As mentioned, I think the Academic Career Framework dignifies the teaching stream at UCL. It’s been developed in a purposeful way and UCL’s done a good job of it.

However, I think it’s a shame that there is such a dividing line between research and teaching.

Back in the day, researchers like Andrew Huxley and Aaron Klug (both Nobel Prize winners) taught me as a first year UCL undergraduate – it’s so different now. Researchers are tied up with grant applications and REF and very rarely teach, as they don’t have the time. It is a shame because at some point many will move into more mainline posts in universities where teaching will be de rigeur. Teaching experience also translates into great departmental and conference presentations.

What achievements helped you to make a case for promotion?

I think it was my innovation in teaching. I created several ‘firsts’ in terms of programmes and really enjoy course development.

Teaching is my priority and if I do that well, then everything else falls into place.
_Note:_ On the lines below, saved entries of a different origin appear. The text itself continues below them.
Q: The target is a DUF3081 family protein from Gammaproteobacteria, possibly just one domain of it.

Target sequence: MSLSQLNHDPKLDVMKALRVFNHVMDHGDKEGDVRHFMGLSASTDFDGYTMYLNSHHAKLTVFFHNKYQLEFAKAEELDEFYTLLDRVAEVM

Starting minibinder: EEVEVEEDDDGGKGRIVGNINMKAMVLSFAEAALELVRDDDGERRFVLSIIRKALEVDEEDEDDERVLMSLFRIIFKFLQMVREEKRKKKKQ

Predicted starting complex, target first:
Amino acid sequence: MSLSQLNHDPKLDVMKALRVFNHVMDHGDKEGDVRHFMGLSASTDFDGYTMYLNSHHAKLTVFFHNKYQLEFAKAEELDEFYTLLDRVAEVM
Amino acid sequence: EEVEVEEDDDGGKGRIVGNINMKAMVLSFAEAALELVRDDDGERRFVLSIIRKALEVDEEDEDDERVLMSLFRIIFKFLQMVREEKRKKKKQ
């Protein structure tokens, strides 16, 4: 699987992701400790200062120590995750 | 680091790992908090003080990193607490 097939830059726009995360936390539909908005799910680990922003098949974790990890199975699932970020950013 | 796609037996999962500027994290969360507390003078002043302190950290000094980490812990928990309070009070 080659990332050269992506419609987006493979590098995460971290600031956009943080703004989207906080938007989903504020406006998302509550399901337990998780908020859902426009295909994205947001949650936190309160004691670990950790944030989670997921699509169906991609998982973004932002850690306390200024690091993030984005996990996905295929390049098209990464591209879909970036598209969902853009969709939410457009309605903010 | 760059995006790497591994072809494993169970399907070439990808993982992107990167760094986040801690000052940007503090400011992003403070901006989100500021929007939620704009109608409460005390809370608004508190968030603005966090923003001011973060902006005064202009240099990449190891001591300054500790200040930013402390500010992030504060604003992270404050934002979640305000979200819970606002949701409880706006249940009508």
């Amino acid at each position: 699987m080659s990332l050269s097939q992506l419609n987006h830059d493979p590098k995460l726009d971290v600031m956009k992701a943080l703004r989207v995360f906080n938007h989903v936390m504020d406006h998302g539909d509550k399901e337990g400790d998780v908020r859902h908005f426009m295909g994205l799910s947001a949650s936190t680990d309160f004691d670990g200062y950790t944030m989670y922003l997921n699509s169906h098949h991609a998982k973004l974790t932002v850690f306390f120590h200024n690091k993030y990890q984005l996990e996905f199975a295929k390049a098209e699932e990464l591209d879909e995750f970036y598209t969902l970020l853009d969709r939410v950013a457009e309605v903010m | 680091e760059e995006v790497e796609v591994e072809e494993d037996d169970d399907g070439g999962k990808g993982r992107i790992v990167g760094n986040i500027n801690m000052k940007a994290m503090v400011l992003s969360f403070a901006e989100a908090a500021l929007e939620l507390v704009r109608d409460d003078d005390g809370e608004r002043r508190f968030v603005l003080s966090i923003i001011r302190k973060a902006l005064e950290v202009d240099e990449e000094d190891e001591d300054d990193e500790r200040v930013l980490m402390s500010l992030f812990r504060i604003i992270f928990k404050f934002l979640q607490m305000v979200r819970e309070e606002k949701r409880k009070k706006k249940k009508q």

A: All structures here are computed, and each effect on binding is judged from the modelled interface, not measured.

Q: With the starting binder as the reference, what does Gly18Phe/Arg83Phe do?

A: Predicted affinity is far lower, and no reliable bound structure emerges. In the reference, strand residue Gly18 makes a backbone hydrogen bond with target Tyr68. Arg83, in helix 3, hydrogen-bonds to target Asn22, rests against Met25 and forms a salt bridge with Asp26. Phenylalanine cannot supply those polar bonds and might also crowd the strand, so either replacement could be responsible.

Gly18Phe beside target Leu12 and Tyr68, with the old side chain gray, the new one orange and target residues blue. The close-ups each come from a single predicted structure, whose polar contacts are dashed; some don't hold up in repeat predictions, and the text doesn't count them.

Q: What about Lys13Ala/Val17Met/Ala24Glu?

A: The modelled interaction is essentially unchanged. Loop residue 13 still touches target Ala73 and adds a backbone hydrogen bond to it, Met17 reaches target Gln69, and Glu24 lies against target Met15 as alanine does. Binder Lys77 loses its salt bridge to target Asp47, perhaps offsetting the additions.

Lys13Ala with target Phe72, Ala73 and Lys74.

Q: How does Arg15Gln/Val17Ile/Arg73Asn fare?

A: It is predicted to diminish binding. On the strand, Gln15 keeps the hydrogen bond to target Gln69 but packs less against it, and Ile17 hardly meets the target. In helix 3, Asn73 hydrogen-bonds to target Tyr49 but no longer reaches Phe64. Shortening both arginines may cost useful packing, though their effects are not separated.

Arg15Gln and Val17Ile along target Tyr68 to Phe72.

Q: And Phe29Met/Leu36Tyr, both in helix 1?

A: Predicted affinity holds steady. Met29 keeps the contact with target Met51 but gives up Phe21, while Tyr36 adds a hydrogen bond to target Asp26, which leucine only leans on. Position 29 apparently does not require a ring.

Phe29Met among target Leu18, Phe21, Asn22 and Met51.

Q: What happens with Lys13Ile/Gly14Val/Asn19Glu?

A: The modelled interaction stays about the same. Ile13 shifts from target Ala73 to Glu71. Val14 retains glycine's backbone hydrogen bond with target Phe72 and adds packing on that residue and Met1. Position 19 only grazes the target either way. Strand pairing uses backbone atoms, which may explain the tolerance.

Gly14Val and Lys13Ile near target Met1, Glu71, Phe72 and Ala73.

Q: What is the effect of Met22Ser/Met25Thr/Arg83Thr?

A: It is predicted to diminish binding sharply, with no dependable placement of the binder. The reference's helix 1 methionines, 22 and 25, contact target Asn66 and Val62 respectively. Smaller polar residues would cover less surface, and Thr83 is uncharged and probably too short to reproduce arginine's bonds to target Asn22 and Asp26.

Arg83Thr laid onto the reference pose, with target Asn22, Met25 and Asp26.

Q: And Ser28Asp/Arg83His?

I have sat on various committees etc, but my focus has always been on making really good, successful courses.

I also believe in being a ‘well-rounded’ academic and demonstrating that. A colleague at Roehampton once told me about conceptualising academic balance as a stool, resting on the three legs of enquiry:

  1. Scholarship – you learn what’s known.
  2. Research – you discover what’s not yet known.
  3. Teaching – you tell people about it.

What would you say to people just embarking on a university career?

You need to know what you’re getting into as only 0.45% will become Professor. It’s hard. You need to develop resilience and resistance.

The biggest advice I could give would be to find colleagues who will help you build resilience in a way which suits you.

I started a prayer group here to support colleagues who share the same Christian faith, but we also focus on building resilience. In the Division of Medicine, programmes like Athena Swan have been very helpful.

Having said that, it is a great career – you get to do all sorts of interesting stuff. You can never guess what you’ll be doing and if you’re smart then you’ll get to choose things that you love to do. In my case it is currently research on nutrition for people attending foodbanks and figuring out protein needs of patients with kidney failure.